Alfa Romeo has released the Giulia and Stelvio Quadrifoglio with the exclusive commemorative "Quadrifoglio 100th Anniversario" edition to commemorate this significant occasion. The Anniversary Edition, which is limited to 100 units for both the Giulia and the Stelvio, is the result of a century of study into technological perfection that has been applied to racing and production cars.
Its iconic character, technical purity, and technology have been blended to position it at the pinnacle of its individual segments, with best-in-class handling and power-to-weight ratio, resulting in a direct and immersive one-of-a-kind Alfa Romeo driving experience.
Loads of new features: commemorative badges, exclusive characterization, and loads of technology owing to the new adaptive full-LED matrix headlights and the new completely digital instrument cluster decorated with the iconic 'telescope' design.
Alfa Romeo updated the Giulia and Stelvio models to bring them in line with the newer Tonale, and the Quadrifoglio trims are also getting similar design and technical changes. The performance-oriented variants began with the Quadrifoglio 100° Anniversario special edition, which is limited to 100 copies for each model and features a little power boost.
Starting with the main news, the Quadrifoglio's twin-turbocharged 2.9-liter V6 engine now generates 513 horsepower (383 kW / 520 PS) in the 100° Anniversario, an increase of 10 hp (7 kW / 10 PS) over the normal Quadrifoglio. Notably, this power boost is restricted to the European, United Kingdom, and Chinese markets, implying that the United States would not benefit.
The Giulia has rear-wheel drive, while the Stelvio has all-wheel drive. Both versions are fitted with an eight-speed ZF automatic transmission and a new, entirely mechanical, limited-slip differential tuned from the GTA. The cars are also likely to maintain their predecessors' adaptive suspension and carbon ceramic brakes.
The revised Alfa Romeo Giulia and Stelvio's performance data have yet to be released, so it's unknown whether the small power boost results in any perceptible gains. However, it's worth mentioning that the current Giulia Quadrifoglio accelerates from 0 to 100 km/h (0 to 62 mph) in 3.9 seconds, while the Stelvio does it in 3.8 seconds.

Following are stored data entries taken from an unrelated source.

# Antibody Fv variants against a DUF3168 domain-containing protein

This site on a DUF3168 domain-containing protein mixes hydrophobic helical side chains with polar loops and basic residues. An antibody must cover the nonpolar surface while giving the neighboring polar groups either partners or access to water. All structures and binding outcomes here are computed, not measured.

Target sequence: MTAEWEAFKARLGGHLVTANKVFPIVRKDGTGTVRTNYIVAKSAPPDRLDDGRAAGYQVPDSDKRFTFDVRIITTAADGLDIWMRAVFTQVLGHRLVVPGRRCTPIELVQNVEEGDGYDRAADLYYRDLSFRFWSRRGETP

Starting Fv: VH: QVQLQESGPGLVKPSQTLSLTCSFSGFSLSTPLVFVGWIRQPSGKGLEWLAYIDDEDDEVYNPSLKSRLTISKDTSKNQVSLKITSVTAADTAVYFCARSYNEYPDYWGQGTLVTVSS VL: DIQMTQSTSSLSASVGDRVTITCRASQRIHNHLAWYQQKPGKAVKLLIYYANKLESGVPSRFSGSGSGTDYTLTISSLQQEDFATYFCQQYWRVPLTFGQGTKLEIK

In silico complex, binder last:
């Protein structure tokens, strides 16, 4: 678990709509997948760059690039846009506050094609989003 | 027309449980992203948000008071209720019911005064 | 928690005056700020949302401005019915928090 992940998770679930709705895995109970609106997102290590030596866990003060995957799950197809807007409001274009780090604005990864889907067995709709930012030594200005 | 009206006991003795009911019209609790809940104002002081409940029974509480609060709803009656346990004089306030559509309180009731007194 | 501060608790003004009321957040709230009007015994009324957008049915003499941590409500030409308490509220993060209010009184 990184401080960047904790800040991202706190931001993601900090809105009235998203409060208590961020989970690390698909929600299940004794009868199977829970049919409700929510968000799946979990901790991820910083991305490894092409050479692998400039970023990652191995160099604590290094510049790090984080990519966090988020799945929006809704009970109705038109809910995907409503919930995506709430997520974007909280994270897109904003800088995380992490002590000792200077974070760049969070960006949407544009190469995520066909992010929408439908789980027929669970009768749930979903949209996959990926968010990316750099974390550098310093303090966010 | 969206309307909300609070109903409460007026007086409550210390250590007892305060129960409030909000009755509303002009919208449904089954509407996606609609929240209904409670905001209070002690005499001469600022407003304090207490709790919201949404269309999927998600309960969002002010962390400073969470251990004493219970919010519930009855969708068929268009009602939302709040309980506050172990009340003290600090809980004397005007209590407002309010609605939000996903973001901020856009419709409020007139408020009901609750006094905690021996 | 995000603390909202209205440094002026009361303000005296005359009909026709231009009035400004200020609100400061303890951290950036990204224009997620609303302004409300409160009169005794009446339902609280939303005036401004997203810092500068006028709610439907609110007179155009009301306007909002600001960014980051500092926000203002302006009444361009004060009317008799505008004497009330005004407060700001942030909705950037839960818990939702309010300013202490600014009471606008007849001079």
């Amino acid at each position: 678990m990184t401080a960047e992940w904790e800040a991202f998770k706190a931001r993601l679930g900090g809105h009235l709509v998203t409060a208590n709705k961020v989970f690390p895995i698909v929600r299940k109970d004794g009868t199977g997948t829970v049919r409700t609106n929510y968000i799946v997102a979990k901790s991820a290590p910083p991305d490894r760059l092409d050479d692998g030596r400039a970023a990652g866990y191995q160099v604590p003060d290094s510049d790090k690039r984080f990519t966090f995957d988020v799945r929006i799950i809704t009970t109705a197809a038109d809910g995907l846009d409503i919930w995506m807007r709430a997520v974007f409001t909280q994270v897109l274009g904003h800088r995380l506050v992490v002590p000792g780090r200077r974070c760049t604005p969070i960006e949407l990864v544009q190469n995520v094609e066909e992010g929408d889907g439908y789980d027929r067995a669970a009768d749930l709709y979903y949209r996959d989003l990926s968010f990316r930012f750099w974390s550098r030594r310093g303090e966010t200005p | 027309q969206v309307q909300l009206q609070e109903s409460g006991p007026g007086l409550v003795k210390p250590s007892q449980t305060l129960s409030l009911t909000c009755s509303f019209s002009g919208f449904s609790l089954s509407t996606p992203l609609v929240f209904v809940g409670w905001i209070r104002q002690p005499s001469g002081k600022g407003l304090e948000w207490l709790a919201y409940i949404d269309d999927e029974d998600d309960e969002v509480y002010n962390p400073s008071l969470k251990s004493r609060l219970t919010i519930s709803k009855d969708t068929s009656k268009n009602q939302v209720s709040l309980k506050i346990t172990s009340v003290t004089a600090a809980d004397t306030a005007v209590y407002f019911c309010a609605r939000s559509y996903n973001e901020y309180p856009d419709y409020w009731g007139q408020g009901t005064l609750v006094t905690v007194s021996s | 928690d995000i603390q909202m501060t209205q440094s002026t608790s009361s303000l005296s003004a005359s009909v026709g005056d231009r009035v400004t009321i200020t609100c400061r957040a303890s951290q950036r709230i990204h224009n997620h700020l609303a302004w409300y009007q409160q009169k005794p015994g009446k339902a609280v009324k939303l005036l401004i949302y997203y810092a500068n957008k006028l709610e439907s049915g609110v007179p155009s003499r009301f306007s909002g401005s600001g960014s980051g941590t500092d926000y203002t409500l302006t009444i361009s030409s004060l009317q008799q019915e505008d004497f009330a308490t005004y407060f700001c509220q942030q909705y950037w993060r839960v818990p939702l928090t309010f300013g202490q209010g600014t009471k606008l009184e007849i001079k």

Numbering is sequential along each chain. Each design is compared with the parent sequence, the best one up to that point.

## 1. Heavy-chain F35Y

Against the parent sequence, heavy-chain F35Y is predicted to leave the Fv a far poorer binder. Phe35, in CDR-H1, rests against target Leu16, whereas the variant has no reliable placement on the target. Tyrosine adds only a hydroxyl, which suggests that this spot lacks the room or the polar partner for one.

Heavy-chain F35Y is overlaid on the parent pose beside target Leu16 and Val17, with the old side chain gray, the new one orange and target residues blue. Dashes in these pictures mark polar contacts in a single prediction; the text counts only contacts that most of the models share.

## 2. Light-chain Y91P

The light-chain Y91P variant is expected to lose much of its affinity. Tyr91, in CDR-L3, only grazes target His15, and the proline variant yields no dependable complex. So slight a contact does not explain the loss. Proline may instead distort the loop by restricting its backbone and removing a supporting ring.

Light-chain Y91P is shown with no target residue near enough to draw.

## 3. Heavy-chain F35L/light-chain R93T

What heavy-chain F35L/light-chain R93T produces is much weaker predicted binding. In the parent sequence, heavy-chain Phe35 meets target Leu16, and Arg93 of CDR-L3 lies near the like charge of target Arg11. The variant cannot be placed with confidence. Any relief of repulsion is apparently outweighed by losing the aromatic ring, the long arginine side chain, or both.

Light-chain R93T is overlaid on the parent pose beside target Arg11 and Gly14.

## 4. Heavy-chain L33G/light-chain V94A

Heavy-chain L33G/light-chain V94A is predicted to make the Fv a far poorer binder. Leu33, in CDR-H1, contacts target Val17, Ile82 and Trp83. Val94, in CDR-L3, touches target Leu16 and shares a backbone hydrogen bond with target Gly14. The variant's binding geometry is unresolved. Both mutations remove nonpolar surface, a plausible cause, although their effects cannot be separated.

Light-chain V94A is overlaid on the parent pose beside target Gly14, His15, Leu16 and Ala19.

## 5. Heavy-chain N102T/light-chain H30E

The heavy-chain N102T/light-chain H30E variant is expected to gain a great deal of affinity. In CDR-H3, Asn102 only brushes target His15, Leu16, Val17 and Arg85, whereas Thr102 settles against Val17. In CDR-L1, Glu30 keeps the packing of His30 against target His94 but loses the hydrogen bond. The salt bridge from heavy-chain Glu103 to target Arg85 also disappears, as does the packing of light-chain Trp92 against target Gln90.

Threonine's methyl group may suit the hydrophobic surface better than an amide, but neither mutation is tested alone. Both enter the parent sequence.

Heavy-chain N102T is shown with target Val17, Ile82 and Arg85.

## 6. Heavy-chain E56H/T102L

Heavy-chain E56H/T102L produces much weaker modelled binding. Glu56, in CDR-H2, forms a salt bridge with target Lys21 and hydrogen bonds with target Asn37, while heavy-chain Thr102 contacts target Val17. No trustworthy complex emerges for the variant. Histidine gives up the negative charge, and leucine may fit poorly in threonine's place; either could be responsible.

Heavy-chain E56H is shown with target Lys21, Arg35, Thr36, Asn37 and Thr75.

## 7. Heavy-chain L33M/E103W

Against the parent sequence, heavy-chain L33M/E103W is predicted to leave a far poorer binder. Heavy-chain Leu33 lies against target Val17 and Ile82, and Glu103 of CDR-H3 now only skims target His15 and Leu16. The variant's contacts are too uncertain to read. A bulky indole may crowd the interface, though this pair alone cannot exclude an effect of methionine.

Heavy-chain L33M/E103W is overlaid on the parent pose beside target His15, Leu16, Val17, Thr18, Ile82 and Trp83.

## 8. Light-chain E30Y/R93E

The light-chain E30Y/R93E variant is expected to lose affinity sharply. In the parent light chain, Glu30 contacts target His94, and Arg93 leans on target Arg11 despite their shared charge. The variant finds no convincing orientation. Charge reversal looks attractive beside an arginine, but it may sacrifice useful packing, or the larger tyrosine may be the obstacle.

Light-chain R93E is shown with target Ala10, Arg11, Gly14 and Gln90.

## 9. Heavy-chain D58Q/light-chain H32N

The revised full-LED Matrix headlights with a tinted backdrop improve the Giulia and Stelvio Quadrifoglio visually. The gold brake calipers behind the five-spoke alloy wheels measuring 19 inches in the Giulia and 21 inches in the Stelvio are also new, as is the visible carbon finish on the grille and mirror caps. The dynamic carbon fiber front splitter remains on the Giulia, and both variants have an Akrapovic exhaust. The only color possibilities are Rosso Etna (red), Verde Montreal (green), and Nero Vulcano (black).
Inside, we discover a new 12.3-inch digital instrument cluster featuring the Quadrifoglio-specific Race mode, as well as the other trims' Evolve, Relax, and Heritage settings. The center dial of the cluster helps the driver to concentrate on the rev counter. The infotainment screen is still 8.8 inches in size, but it now has gold stitching, Alcantara leather upholstery for the bucket seats, a sports steering wheel, and lots of carbon fiber throughout the cabin.
When Ugo Sivocci's "Corsa" variant of the Alfa Romeo RL won the Targa Florio on April 15, 1923, the Quadrifoglio logo made its debut. Alfa Romeo is celebrating its 100th anniversary with a limited number of redesigned vehicles. The Alfa Romeo Giulia and Stelvio Quadrifoglio 100° Anniversario will be restricted to 100 cars and will include special badging - the classic four-leaf clover insignia has been given a "chromatic update."